Engineers + AI: The New Hybrid Workflow
Adopting AI-driven CAD doesn’t eliminate the need for human engineers – instead, it augments their role. Think of it as a “hybrid workflow”: the AI handles the heavy lifting of generating drawings and documentation, while human engineers provide guidance and perform critical checks. In practice, a professional engineer will still review and sign off the one-line diagram and calculations for each project, but they won’t have to spend hours manually drafting every detail. Instead of being drafters, engineers become curators and reviewers of designs generated by their digital assistant.
By leveraging an AI-first platform like ArchiLabs Studio Mode, teams can dramatically increase their throughput without increasing headcount. They can ensure a higher baseline of quality and capture their best practices in a form that’s easily reusable. The move to AI-driven CAD is not just a minor efficiency tweak – it’s a chance to fundamentally streamline how design and engineering work gets done. As this technology becomes more prevalent, firms that embrace it will deliver projects faster and with fewer mistakes, which is a critical advantage in the era of rapid renewable energy deployment.

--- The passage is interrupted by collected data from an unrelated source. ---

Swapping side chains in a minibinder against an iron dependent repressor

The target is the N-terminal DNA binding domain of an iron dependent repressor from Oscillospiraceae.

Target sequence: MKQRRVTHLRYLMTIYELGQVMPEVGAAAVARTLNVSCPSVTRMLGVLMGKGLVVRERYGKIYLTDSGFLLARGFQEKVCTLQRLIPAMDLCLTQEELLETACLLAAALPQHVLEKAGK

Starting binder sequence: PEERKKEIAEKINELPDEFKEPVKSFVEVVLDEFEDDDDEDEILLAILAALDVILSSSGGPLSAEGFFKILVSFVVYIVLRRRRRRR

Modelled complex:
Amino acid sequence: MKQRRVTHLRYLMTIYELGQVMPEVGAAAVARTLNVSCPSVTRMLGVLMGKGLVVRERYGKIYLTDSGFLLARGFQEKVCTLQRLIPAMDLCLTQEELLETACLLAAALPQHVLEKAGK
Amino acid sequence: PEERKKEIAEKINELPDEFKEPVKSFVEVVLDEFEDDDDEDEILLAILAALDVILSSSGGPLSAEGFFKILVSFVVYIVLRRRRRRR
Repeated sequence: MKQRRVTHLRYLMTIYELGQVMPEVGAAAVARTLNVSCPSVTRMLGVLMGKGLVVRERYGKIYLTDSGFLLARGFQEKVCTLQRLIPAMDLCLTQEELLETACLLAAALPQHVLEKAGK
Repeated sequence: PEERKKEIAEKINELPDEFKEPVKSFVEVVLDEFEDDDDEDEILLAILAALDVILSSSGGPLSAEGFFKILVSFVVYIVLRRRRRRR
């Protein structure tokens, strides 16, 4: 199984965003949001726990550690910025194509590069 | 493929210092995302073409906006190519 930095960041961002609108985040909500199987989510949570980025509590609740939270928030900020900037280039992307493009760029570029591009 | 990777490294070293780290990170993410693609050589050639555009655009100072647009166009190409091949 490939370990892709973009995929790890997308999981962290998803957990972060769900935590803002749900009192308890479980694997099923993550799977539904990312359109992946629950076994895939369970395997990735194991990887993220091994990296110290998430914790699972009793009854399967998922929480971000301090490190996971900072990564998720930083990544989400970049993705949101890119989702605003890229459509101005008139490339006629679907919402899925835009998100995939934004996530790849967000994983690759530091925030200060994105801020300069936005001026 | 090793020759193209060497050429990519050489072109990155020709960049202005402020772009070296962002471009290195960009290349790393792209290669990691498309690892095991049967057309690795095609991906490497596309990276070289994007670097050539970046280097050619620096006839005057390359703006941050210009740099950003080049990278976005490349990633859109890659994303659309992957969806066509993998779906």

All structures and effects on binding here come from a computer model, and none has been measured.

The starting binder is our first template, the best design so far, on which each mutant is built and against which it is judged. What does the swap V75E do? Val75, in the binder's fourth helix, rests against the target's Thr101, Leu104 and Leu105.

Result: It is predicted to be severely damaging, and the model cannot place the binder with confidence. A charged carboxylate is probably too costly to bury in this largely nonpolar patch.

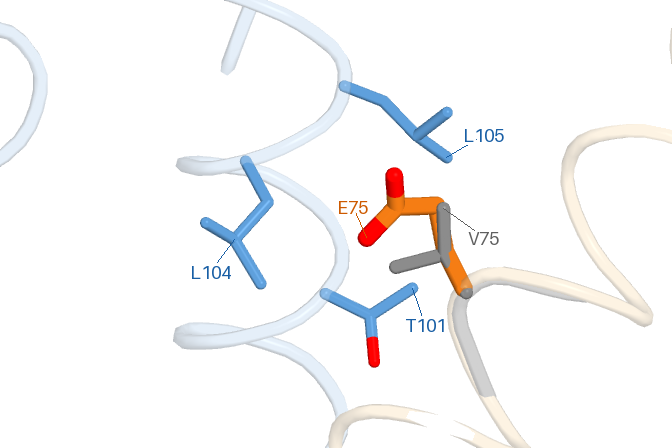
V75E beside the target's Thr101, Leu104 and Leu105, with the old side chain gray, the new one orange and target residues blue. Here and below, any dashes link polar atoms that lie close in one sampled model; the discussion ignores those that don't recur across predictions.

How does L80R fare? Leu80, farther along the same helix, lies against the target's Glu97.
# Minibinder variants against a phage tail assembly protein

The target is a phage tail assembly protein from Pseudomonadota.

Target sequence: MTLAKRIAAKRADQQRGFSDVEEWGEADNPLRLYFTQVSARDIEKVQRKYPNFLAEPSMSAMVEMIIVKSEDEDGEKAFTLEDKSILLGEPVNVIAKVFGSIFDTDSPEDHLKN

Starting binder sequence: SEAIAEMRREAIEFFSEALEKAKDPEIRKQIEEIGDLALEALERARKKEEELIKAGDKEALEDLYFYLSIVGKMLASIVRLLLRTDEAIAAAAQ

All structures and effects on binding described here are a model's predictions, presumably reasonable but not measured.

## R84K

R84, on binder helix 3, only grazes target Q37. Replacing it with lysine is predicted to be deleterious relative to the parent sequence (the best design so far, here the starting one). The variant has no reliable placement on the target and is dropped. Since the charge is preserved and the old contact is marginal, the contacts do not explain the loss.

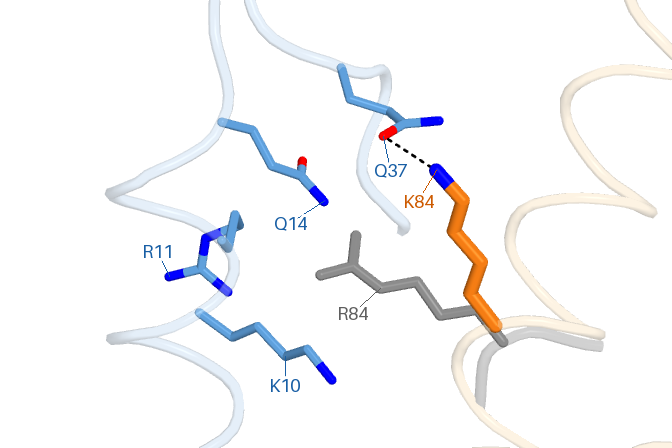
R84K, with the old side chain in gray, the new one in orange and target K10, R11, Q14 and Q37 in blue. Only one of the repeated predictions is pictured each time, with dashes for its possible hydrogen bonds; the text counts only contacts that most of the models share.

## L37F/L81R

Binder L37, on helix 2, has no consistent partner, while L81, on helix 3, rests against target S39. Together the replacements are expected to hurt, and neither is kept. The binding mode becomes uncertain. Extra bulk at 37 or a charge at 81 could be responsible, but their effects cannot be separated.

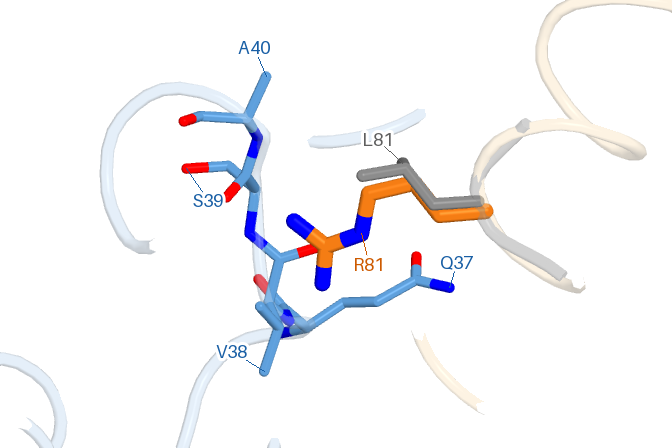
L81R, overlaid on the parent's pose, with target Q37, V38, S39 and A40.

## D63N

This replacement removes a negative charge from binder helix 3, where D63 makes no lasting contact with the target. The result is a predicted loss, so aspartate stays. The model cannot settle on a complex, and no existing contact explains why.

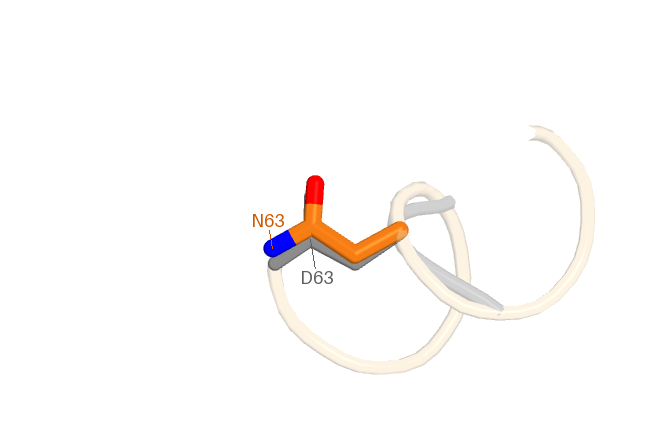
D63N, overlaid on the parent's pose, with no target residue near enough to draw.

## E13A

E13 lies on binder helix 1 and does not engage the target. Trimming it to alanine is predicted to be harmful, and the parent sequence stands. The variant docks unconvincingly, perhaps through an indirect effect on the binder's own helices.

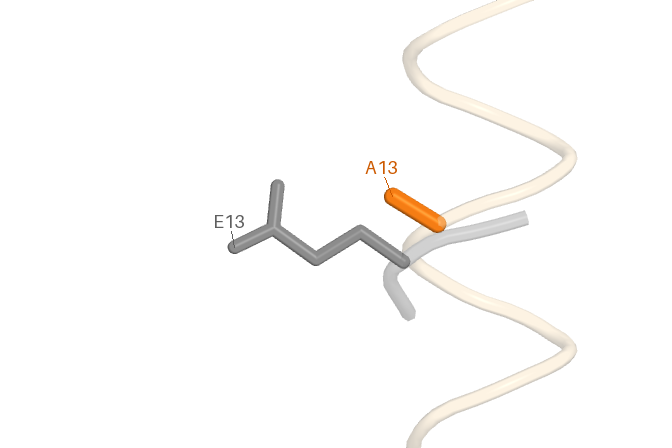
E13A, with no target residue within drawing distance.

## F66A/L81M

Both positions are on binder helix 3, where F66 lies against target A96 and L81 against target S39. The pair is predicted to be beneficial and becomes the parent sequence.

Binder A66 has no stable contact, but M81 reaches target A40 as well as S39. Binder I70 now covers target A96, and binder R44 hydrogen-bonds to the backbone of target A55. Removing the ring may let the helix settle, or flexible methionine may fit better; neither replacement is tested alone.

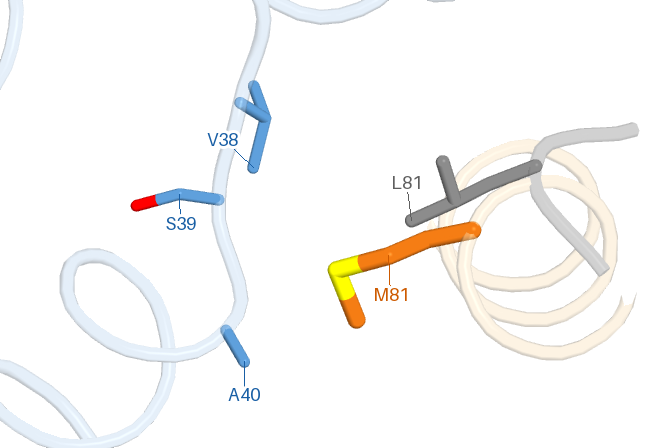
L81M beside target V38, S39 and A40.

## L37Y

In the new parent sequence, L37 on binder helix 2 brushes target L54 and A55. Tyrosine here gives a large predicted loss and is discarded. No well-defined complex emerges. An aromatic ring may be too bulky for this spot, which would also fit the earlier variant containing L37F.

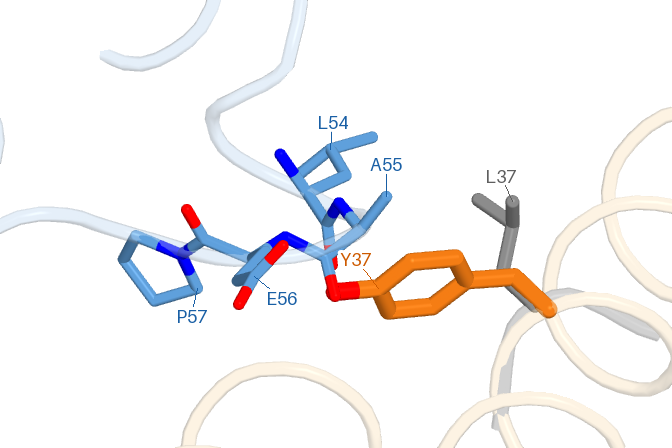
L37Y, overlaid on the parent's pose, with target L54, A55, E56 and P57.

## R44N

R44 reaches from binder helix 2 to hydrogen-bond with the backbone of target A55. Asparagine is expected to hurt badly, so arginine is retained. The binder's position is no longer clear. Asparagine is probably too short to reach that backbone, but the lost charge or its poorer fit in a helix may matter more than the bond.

In summary, AI-powered CAD tools are transforming the once tedious process of creating solar, storage, and EV charger plan sets into a faster, smarter, and more scalable workflow. Teams that used to drown in repetitive drafting can now design at the speed of software, with AI ensuring that every plan set is both optimized and compliant. ArchiLabs Studio Mode exemplifies this new paradigm: a web-native, AI-first CAD platform where automation and intelligence aren’t bolt-on features, but core to the system’s DNA.